Energy-Efficient Context-Aware Matching for Resource Allocation in Ultra-Dense Small Cells

Abstract

With the explosive growth of mobile data traffic and rapidly rising energy price, how to implement caching at small cells in an energy-efficient way is still an open problem and requires further research efforts. In this paper, we study the energy-efficient context-aware resource allocation problem, which falls into the category of mixed integer nonlinear programming (MINLP) and is NP-hard. To provide a tractable solution, the MINLP problem is decoupled and reformulated as a one-to-one matching problem under two-sided preferences, which are modeled as the maximum energy efficiency that can be achieved under the expected matching.

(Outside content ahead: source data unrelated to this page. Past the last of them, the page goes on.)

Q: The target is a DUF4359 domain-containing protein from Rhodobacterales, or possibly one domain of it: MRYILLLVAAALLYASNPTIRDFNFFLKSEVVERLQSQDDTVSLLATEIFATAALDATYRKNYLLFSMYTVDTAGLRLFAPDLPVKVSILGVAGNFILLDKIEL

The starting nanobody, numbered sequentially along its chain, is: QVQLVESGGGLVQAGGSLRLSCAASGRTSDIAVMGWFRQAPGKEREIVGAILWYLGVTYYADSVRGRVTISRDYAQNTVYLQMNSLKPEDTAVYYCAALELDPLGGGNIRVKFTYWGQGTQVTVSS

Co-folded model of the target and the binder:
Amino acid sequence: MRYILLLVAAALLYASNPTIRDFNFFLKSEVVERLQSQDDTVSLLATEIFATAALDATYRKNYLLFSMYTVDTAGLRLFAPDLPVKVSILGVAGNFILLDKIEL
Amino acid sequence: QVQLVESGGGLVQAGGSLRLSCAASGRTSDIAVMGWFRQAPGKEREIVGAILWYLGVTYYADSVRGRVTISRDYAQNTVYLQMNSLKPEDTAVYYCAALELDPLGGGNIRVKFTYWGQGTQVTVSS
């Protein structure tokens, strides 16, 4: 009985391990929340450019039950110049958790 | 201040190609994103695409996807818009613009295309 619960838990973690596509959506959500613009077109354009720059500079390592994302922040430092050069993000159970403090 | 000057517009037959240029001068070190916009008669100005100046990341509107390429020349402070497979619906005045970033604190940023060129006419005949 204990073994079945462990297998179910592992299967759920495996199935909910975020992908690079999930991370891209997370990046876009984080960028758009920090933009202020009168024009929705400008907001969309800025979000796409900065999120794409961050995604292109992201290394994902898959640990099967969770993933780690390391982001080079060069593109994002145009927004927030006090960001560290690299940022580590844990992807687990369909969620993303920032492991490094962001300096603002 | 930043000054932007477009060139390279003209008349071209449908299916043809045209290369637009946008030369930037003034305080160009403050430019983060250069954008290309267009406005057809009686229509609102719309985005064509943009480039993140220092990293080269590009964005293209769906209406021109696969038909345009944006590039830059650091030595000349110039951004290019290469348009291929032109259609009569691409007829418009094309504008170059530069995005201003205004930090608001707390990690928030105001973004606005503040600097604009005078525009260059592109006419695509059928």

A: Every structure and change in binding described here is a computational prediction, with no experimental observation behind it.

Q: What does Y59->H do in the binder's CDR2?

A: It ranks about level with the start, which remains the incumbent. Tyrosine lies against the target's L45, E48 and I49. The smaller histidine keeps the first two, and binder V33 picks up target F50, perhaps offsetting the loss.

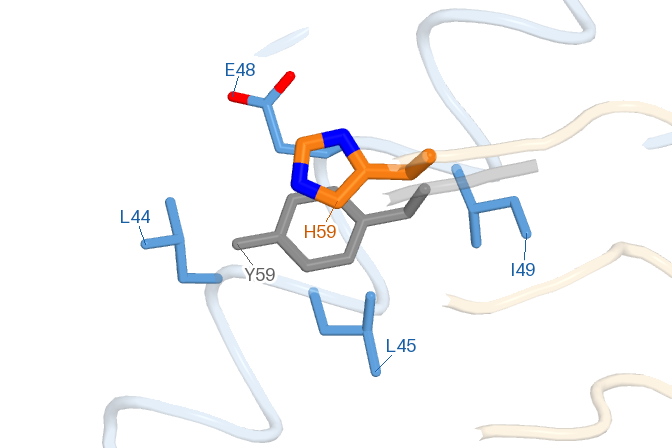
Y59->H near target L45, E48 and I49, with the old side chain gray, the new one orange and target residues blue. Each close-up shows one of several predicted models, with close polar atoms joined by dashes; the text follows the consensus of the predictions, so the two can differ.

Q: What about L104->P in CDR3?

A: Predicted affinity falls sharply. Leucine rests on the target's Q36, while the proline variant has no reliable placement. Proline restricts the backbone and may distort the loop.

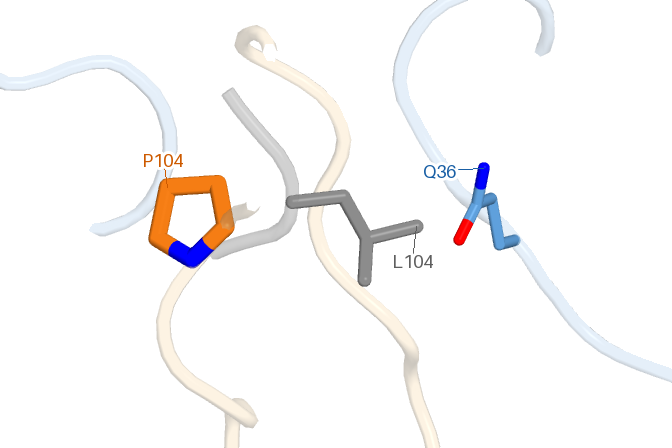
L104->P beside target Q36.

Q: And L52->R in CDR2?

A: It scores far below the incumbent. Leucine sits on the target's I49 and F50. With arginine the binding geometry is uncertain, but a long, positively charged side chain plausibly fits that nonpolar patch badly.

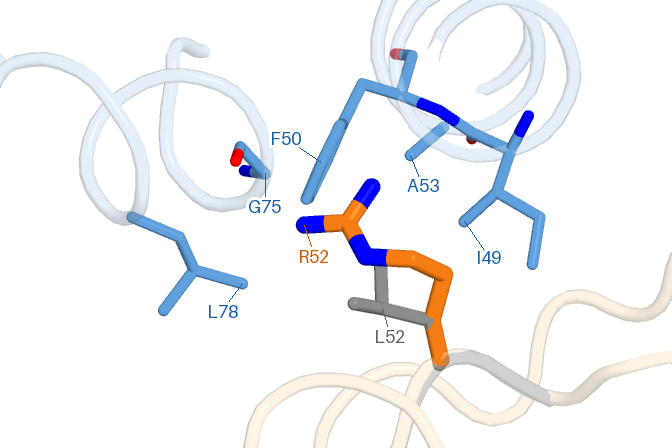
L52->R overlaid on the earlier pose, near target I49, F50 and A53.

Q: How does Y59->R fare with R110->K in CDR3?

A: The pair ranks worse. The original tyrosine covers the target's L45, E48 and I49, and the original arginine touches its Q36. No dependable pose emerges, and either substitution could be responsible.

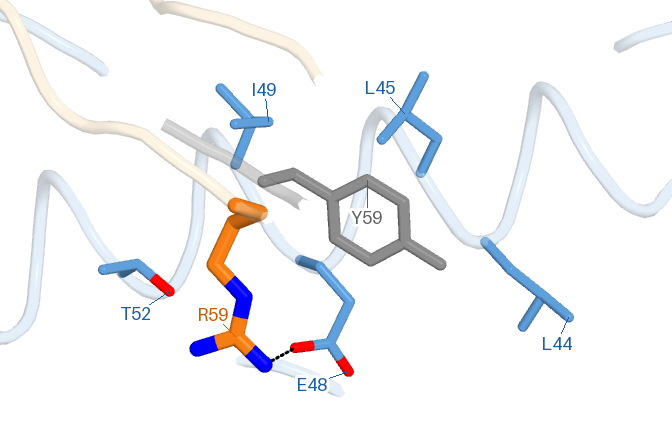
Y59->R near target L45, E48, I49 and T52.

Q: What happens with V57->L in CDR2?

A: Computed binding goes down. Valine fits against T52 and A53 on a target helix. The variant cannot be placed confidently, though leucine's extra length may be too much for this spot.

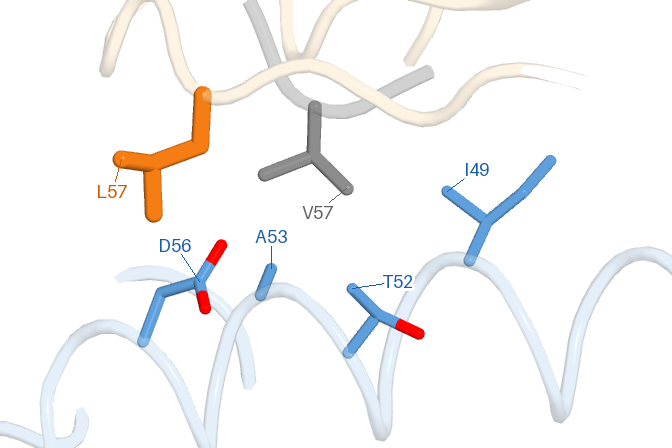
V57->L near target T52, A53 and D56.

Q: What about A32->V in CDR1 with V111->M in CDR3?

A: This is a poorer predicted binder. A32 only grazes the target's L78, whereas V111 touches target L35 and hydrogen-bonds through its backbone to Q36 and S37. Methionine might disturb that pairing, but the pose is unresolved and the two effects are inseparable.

An iterative algorithm is developed to establish preference profiles by employing nonlinear fractional programming and Lagrange dual decomposition. Then, we propose an energy-efficient matching algorithm based on the Gale-Shapley algorithm, and provide the detailed discussion and analysis of stability, optimality, implementation issues, and algorithmic complexity. The proposed matching algorithm is also extended to scenarios with preference, indifference, and incomplete preference lists by introducing some tie-breaking and preference deletion rules. The simulation results demonstrate that the proposed algorithm achieves significant performance and satisfaction gains compared with the conventional algorithms.